REPUBLIKA.CO.ID, SUMBAWA BESAR -- Sejumlah mahasiswa yang tergabung dalam Front Keadilan Rakyat (FKR) menggelar aksi damai untuk memperingati hari bumi, yang digelar di Lapangan Pahlawan dan berakhir di kantor Bupati Sumbawa, Nusa Tenggara Barat, Selasa.
Aksi yang dibarengi membagi-bagikan bibit pepohonan ini, sebagai bentuk kepedulian mahasiswa untuk menyadarkan bahwa menjaga dan memelihara kelestarian lingkungan suatu keharusan demi keselamatan bumi.
Koordinator lapangan aksi, Cempe Sastrawan dalam orasinya mengatakan, bahwa alam beserta isinya dipergunakan sebesar-besarnya untuk kemakmuran rakyat. Namun yang terjadi justru sebaliknya, yaitu kesengsaraan rakyat.
Sejarah perusakan hutan di negeri ini berawal dari tahun 1967, yang diawali dengan pengesahan Undang Undang Penanaman Modal Asing (UUPMA), yang dilakukan oleh pemerintah Orde Baru. Dilegitimasi lebih kuat lagi oleh Undang Undang Nomor 11 tahun 1967 tentang Ketentuan-Ketentuan Pokok Pertambangan dan Peraturan Pelaksananya.
"Konsep dan praktik ini mengakibatkan 2,7 juta hektare mengalami kerusakan per tahunnya, pembalakan hutan di mana-mana tanpa ada konpensasi bagi hutan itu sendiri," kata Cempe Sastrawan, sambil membagi-bagikan bibit tanaman kepada setiap pengendara dan warga yang melihat aksi.

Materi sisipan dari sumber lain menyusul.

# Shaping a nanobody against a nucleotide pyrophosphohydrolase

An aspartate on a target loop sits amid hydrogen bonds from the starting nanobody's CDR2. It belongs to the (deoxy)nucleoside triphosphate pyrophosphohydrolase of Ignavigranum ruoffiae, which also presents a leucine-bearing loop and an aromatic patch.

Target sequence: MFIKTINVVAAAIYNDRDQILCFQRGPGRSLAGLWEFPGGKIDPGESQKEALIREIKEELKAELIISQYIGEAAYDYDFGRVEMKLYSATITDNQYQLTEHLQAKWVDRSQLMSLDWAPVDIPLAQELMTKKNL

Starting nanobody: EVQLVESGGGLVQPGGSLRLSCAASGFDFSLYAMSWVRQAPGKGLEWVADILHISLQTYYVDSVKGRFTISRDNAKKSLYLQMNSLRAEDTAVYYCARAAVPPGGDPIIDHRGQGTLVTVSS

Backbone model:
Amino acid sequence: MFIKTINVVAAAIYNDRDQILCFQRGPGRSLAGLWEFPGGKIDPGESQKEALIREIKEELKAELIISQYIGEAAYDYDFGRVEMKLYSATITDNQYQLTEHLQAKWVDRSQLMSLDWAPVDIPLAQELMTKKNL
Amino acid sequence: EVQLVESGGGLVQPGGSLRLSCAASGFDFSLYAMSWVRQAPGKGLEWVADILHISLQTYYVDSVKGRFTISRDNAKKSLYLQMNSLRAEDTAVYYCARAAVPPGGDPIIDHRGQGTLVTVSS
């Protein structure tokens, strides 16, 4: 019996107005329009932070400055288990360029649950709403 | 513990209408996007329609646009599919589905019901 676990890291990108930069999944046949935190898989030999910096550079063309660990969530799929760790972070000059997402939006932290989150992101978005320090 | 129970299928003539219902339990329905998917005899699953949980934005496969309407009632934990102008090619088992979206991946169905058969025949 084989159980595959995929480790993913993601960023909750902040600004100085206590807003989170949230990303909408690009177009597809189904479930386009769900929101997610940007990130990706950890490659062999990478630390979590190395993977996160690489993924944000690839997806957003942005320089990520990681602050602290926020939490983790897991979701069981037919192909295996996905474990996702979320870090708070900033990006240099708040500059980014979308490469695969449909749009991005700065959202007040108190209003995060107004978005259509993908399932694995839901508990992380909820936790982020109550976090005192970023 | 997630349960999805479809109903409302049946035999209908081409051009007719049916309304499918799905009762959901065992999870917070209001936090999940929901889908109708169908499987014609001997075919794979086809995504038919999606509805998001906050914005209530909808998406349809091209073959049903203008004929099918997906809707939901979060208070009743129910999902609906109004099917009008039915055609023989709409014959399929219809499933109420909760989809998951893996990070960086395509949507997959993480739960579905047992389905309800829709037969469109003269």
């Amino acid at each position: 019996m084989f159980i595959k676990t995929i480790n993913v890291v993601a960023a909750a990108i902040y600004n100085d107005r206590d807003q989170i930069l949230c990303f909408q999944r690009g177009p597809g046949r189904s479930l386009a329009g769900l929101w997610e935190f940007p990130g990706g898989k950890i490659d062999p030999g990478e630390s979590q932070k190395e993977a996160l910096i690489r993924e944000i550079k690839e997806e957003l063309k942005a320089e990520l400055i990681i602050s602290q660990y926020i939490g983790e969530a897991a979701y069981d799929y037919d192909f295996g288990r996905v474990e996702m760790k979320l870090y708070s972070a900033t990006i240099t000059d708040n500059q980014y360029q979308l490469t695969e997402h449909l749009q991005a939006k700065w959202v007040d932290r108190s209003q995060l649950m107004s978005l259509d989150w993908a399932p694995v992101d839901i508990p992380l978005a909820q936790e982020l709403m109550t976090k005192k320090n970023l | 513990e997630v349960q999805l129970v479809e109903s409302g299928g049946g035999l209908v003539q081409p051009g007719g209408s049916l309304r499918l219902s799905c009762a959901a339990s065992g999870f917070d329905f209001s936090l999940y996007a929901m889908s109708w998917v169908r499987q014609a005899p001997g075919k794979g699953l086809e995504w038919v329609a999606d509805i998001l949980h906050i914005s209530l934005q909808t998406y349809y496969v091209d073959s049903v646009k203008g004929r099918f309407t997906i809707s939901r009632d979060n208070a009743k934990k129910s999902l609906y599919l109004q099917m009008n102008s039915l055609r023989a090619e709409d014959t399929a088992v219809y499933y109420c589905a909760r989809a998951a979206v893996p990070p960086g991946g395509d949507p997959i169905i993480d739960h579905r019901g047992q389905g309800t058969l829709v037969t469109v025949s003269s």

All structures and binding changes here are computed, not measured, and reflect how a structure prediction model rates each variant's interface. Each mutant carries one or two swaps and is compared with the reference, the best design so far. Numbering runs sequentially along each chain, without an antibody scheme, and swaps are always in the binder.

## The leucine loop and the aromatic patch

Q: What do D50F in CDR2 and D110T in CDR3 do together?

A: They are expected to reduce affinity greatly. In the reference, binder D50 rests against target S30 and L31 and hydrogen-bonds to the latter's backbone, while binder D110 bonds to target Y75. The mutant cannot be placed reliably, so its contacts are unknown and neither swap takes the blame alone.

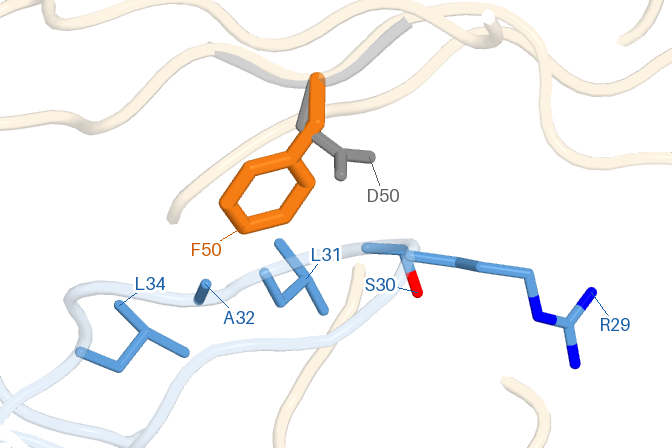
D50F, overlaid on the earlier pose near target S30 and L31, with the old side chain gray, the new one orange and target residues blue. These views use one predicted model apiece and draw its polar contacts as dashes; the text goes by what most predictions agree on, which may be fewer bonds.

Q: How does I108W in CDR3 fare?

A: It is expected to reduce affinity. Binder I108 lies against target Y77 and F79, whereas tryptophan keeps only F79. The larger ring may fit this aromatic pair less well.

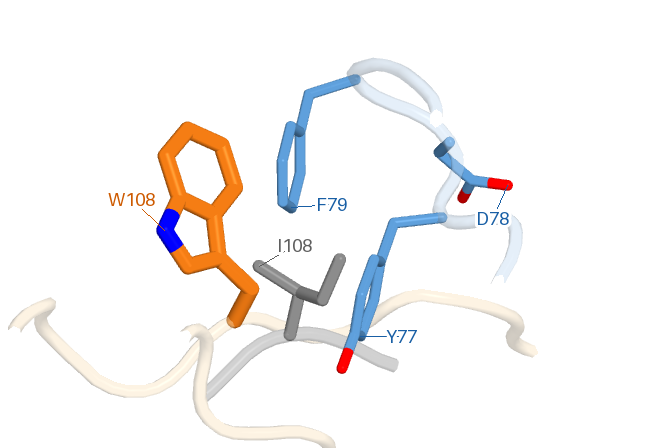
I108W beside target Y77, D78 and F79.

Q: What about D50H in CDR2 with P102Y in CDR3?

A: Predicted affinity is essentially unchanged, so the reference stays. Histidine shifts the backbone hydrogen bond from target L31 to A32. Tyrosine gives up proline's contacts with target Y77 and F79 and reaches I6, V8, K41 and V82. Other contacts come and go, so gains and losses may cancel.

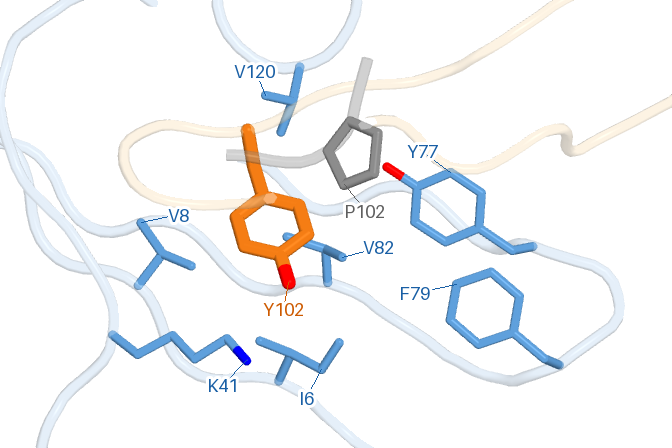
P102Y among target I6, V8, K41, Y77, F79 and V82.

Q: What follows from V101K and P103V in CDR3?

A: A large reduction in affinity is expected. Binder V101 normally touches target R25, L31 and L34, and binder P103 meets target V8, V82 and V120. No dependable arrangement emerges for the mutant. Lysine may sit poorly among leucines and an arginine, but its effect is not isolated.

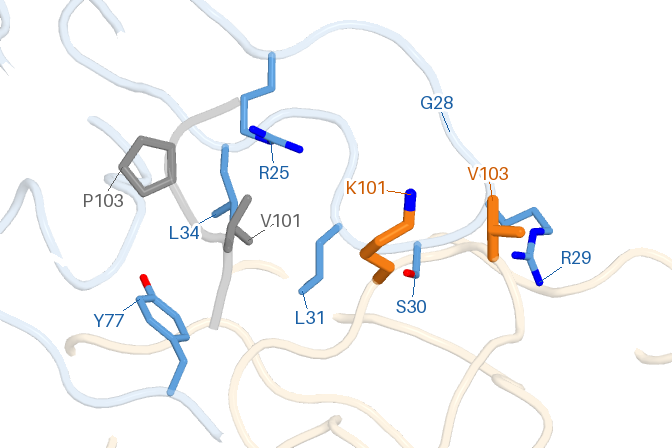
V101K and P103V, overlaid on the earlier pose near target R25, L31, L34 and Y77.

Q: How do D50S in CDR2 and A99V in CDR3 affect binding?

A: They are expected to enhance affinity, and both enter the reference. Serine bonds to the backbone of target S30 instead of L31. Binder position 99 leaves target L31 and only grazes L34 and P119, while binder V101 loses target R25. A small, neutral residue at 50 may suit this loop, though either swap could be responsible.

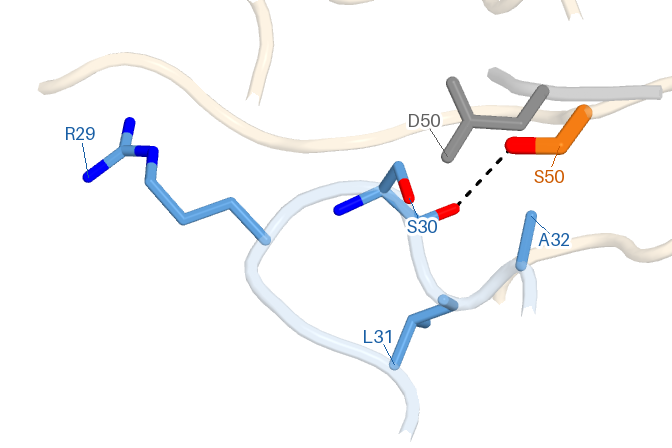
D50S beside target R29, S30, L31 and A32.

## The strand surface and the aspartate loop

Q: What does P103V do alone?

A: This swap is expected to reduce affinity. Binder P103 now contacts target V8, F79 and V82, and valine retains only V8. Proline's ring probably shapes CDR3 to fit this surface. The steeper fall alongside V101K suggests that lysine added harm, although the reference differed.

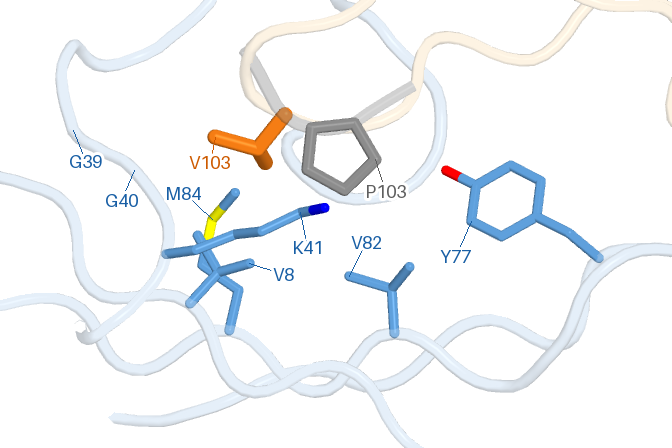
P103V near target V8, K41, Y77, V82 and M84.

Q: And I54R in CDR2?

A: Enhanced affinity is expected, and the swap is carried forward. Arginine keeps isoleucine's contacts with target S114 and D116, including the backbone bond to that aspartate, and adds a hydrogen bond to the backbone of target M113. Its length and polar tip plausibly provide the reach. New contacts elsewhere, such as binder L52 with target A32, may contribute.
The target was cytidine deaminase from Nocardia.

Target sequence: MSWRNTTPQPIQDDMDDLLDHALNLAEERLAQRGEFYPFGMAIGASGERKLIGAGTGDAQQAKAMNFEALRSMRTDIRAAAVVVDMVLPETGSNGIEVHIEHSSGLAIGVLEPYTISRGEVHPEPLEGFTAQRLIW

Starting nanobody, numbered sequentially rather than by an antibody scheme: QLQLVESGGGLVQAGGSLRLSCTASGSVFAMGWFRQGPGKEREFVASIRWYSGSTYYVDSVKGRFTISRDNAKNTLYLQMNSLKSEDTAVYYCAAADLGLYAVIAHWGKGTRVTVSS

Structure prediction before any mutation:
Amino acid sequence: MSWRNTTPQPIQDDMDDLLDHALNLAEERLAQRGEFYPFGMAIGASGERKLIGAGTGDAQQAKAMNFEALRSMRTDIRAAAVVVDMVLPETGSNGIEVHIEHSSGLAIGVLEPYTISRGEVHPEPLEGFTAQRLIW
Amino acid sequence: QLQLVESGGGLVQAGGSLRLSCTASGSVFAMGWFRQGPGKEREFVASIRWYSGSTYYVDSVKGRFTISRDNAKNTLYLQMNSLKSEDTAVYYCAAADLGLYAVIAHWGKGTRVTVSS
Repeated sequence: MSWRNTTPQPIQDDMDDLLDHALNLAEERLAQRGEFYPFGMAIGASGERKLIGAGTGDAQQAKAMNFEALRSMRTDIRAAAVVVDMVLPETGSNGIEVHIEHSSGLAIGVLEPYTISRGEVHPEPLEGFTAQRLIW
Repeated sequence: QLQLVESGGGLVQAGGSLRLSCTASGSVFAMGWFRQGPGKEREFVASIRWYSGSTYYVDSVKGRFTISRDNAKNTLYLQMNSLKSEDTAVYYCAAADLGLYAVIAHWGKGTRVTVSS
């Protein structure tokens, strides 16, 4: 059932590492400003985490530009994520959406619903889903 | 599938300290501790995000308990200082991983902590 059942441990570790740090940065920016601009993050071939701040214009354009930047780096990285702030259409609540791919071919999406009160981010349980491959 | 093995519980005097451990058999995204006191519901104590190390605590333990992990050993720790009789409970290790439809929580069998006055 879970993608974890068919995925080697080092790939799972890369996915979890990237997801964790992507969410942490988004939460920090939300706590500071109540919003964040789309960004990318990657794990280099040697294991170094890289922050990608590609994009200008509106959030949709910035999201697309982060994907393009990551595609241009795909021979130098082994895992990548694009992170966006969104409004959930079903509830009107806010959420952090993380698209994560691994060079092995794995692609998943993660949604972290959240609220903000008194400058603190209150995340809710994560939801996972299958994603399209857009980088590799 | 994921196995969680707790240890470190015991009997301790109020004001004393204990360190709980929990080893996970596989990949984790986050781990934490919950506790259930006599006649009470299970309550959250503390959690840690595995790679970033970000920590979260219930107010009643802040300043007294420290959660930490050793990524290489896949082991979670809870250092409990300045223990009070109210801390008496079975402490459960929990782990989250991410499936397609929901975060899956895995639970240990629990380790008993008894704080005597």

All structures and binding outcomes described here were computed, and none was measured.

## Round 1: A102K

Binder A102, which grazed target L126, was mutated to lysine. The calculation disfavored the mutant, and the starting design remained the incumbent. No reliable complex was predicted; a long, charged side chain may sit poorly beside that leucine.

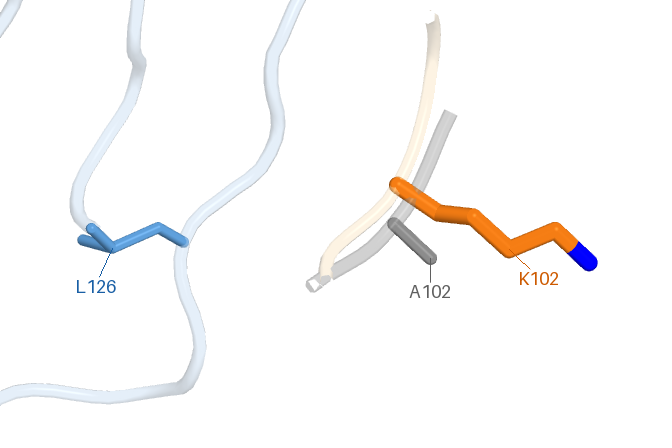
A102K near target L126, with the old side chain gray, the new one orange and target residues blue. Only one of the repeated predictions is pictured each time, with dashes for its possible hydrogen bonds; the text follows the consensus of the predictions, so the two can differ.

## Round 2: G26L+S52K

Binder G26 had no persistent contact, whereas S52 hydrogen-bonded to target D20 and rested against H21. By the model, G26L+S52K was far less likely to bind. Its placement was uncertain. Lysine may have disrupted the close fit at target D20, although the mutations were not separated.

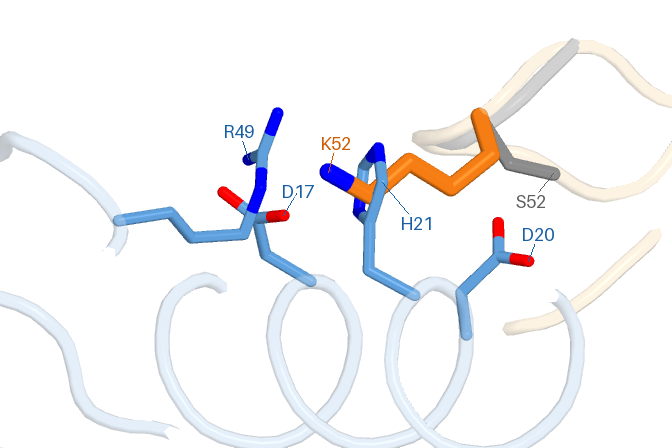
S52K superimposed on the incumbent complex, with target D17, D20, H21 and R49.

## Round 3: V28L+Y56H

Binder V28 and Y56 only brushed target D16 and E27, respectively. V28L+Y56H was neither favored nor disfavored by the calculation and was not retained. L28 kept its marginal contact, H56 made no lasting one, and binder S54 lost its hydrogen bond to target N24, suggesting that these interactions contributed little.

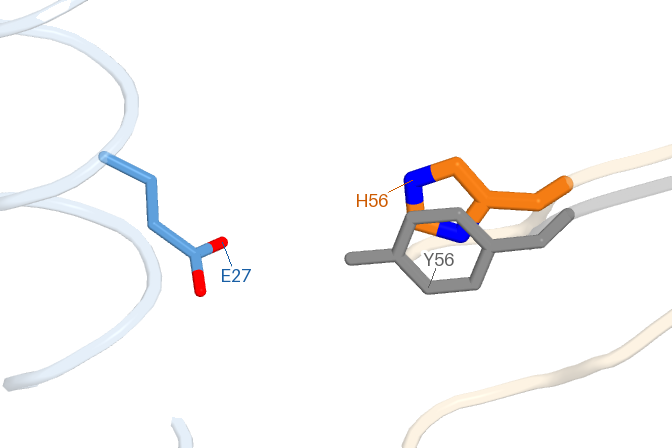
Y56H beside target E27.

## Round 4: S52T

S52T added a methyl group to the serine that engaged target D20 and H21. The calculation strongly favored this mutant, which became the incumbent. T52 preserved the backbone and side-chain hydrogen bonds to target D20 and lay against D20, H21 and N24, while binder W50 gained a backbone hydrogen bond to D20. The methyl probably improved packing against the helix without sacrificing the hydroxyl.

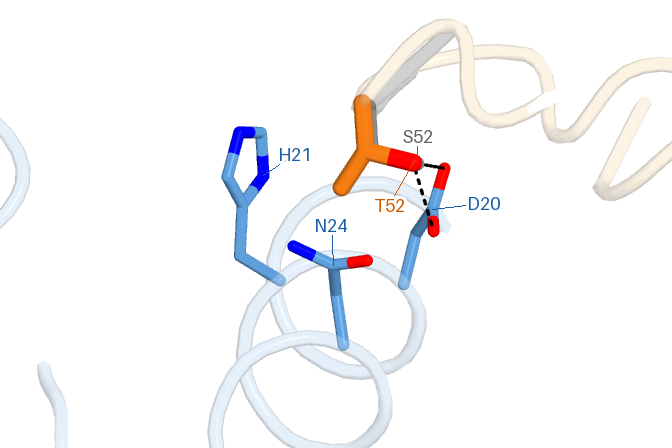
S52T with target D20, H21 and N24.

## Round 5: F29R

FKR menyampaikan beberapa tuntutan, di antaranya, menolak berdirinya PT Newmont di wilayah Dodo Rinti, menolak segala pertambangan seperti batu mangaan, emas, uranium, batu hijau, dan lainnya, serta membangun industrialisasi nasional di bawah kontrol rakyat.